Mi amiga C. es, ustedes la recordarán, la involuntaria protagonista de varias de mis columnas, porque todo lo sensato que sucede en mi vida suele venir de su mano. Menos una vez, que se volvió loca e hizo algo totalmente impropio de ella, que no conviene recordar en este momento para no empañar el panegírico que ya van adivinando me voy a marcar.

C. ha llegado a lo más alto de su profesión por el poco común procedimiento del mérito propio y el trabajo bien hecho y es, además, producto de la educación pública, cuando era pública y era educación. Así que tiene todos los tics y miedos preceptivos de las que son como nosotras: síndrome de la impostora, pocas ganas de más ascensos y preocupación por la deriva de este mundo nuestro, que quien dice mundo dice país y quien dice país dice ciudad.

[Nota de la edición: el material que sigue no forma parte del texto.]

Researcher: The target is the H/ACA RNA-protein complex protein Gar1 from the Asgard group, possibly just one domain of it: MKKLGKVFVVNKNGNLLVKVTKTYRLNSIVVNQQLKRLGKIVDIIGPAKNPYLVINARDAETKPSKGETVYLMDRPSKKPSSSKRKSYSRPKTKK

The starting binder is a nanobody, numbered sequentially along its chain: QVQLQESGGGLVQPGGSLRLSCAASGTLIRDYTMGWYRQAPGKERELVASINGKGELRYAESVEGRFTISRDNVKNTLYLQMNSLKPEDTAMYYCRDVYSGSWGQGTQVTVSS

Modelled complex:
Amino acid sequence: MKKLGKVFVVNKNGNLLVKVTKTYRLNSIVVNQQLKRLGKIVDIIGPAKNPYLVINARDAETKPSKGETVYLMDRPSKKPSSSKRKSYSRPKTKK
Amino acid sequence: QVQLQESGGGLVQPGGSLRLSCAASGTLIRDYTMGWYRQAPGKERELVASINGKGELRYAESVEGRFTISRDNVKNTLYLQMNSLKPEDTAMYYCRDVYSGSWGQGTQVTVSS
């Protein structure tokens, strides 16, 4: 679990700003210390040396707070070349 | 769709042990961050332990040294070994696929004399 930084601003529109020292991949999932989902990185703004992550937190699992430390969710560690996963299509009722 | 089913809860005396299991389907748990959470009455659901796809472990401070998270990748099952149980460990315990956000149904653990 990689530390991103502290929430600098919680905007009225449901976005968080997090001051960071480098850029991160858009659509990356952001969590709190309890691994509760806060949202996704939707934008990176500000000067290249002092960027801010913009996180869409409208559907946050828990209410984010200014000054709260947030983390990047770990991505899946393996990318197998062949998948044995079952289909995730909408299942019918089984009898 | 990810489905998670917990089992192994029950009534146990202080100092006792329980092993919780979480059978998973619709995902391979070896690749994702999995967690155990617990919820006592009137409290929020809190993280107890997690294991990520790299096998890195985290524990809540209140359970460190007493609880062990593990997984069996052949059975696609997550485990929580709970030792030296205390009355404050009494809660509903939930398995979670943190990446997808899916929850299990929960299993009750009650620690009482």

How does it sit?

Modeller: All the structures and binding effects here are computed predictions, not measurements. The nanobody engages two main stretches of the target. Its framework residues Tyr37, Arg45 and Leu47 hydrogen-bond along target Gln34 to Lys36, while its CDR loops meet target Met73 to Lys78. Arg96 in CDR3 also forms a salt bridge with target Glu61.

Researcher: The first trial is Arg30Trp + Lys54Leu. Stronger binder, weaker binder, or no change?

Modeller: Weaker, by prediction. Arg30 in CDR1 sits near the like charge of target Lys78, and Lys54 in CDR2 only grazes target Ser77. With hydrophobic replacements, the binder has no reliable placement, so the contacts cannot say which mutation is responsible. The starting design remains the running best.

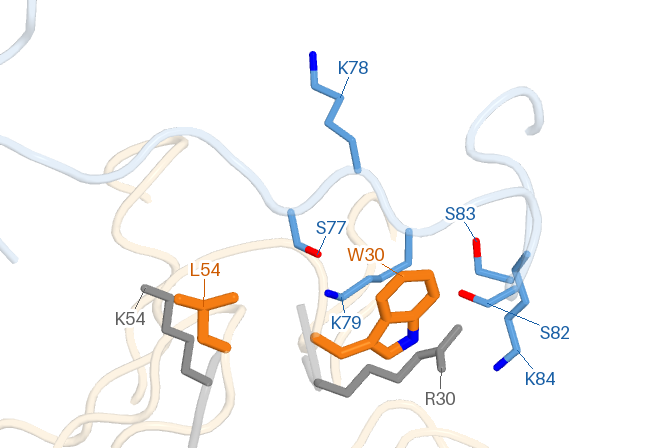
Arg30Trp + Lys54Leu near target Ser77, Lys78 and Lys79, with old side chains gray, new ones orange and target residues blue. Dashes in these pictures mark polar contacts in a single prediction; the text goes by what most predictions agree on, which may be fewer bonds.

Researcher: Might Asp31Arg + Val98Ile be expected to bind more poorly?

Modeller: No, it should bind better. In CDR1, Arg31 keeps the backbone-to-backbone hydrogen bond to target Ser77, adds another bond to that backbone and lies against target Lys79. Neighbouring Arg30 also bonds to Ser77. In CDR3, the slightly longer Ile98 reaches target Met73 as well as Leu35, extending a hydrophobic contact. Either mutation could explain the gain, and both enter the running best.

Bien. Ya hemos hablado suficiente de C. Hablemos de mí.

Como digo, cuando quiero saber cuán importante es un tema para la conservación y desarrollo futuro de este planeta, se lo comento a C.

Ella casi siempre se ríe ‘con’ o ‘por’ o, incluso, ‘de’ mis cosas. Pero, según el compás de la carcajada esa cascabelera que tiene, ya voy notando yo si mi planteamiento es, efectivamente, una pavada o tiene su enjundia.

Y sucede que hace más de un año, con sus días raros y sus noches insomnes, que C. y yo no nos vemos en persona. Llegó el confinamiento y pasó el confinamiento. Pero no se ha dado la oportunidad, unas veces porque yo trabajaba fuera, otras porque ella enganchaba una reunión virtual con otra, las más de ellas por miedo a contagiar a nuestros respectivos progenitores, porque somos de esa gente incapaz de cargar con una muerte sobre sus conciencias. Sí, ya sé que habitando en la Tierra de la Libertad esas tonterías no se estilan, pero qué le vamos a hacer, somos muy nuestras para lo nuestro.

Dirán ustedes que ya están las nuevas tecnologías para suplir la carencia de encuentros reales, pero, quia. Entre que estamos agotadas de pasar la mayor parte del día frente al ordenador y que su risa virtual suena distinta a la de toda la vida, no funciona igual; de modo que si le cuento, por ejemplo, que temo que la mascarilla me haga más vieja o que no duermo pensando que ya nunca seré la de antes, o que lloro más con las comedias románticas que con los documentales de crímenes, no puedo saber si se ríe como diciendo: “ahí le has dado” o si, por el contrario, su risa significa “más pirada no puedes estar, haz que te miren eso”.

En este año largo y maldito que ha pasado –y lo que nos rondará, morenos– C. ha tenido varias pérdidas cercanas y muchas otras complicaciones. Y yo no he podido abrazarla ni mirarla a los ojos. Ambas somos conscientes de que, comparado con los dramas que no han dejado de sucederse en todos estos meses, eso no es casi nada. Pero no dejo de pensar en que esa cosa frágil y quebradiza que es nuestra estabilidad mental, nuestro equilibrio, nuestra existencia, en fin, depende, en una enorme parte, del contacto con gente como C.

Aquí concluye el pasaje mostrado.